Back

Nico Tassi

Nico Tassi

Nico Tassi is Professor and Director of the Postgraduate Center of Development Studies (CIDES) at the Universidad Mayor de San Andrés, Bolivia. He has dedicated much of his research to urban indigenous groups in Bolivia, focusing on their relationship with modernity, the state, and the market. He is the author of several books and articles on topics such as religion and material culture, politics, and popular economies.

My field setting

My research focuses on Bolivian popular economies, which over the last two decades have been unprecedentedly booming. Not only have they expanded their radius of operation establishing markets and productive clusters throughout the country and in some major cities in South America but they have also developed a strong connection with Chinese factories and entrepreneurs. Although these popular economies have developed deep-rooted normative frameworks and mechanisms of conflict resolution, their unexpected boom has been envisaged as a consequence of not informal but illegal and criminal activities.

My key research questions

What are the ideas, practices and conceptions of extortion among the guilds of popular economies in Bolivia? What is the relation between popular economies and the state / judicial system? Does it involve a relation of protection or one of violence? How is the word extortion used to refer to them? How have these popular economies been associated to crime? What are the effects of such association?

My research findings

When I looked for the concept of extortion among kinship-based popular guilds historically associated with informal and opaque economic practices under the radar of the law, I found that they place the main threats of extortion in external groups and actors 'protected' by the law.

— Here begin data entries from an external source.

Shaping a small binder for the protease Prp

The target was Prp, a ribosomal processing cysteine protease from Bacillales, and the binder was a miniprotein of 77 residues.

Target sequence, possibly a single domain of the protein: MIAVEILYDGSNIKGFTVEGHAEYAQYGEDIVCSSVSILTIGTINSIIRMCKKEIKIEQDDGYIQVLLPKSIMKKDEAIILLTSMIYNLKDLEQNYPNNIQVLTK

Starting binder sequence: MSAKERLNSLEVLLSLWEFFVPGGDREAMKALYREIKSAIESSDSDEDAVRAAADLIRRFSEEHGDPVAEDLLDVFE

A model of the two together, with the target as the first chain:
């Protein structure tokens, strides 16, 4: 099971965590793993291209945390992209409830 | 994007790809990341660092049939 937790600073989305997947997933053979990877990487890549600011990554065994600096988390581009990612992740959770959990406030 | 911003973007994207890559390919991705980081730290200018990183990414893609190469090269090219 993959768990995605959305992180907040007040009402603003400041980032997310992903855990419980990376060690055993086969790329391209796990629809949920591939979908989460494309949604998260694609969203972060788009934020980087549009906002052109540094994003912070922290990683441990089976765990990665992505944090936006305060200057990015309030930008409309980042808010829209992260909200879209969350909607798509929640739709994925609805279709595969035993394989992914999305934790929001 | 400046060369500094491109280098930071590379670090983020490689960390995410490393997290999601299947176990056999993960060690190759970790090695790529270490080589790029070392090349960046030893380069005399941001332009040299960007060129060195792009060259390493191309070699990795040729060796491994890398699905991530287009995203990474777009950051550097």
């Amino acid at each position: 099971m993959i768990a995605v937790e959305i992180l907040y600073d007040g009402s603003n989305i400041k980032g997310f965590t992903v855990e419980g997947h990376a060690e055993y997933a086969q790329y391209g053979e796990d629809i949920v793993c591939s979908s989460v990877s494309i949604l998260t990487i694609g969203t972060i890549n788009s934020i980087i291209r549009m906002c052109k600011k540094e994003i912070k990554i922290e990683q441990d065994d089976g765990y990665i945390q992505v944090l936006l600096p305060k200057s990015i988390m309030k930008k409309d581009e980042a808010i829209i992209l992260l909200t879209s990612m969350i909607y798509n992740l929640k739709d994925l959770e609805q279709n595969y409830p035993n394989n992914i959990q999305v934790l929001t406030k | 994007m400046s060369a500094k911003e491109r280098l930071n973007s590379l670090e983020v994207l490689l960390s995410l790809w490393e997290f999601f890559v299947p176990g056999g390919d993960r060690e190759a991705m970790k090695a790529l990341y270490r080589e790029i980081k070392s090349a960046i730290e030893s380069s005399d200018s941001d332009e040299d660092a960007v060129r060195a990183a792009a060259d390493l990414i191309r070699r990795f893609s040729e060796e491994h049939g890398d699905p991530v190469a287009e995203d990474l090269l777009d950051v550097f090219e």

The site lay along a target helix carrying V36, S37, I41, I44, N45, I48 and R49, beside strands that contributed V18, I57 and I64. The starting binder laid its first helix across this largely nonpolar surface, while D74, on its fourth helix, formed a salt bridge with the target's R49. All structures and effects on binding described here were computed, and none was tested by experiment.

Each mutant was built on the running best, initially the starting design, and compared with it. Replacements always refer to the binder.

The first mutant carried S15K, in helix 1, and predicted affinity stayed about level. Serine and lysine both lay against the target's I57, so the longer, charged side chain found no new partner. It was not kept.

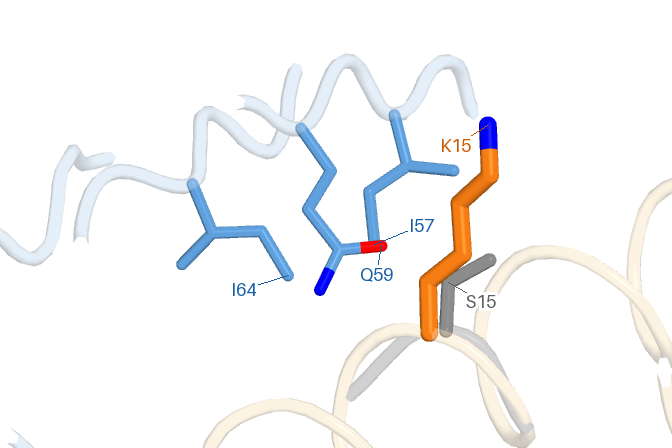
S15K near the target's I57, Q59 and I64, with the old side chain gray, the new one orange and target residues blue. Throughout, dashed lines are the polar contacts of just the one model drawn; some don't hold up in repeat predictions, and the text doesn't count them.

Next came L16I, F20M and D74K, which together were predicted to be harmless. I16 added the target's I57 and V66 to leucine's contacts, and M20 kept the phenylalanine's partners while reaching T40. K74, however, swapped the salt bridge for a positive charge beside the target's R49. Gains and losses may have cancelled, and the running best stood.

The popularisation and vernacularisation of the discourse of extortion appears to have also engendered a potent drive for regulation and enforcement specifically directed towards groups such as the ones I am studying. Large and formal enterprises, whose control of the market has been challenged by these opaque economies, have fueled a process of political lobbying and the criminalization of popular economies. This has resulted in the militarization of popular markets and verbal and physical attacks on the economic competition posed by these informal and 'criminal' actors. In other words, I found extortion in the form of economic regulation and enforcement and in the protection of certain economic actors. This process has led to a war over the defense of legal markets and an increasing criminalization of popular economic practices that were once considered legal or legitimate.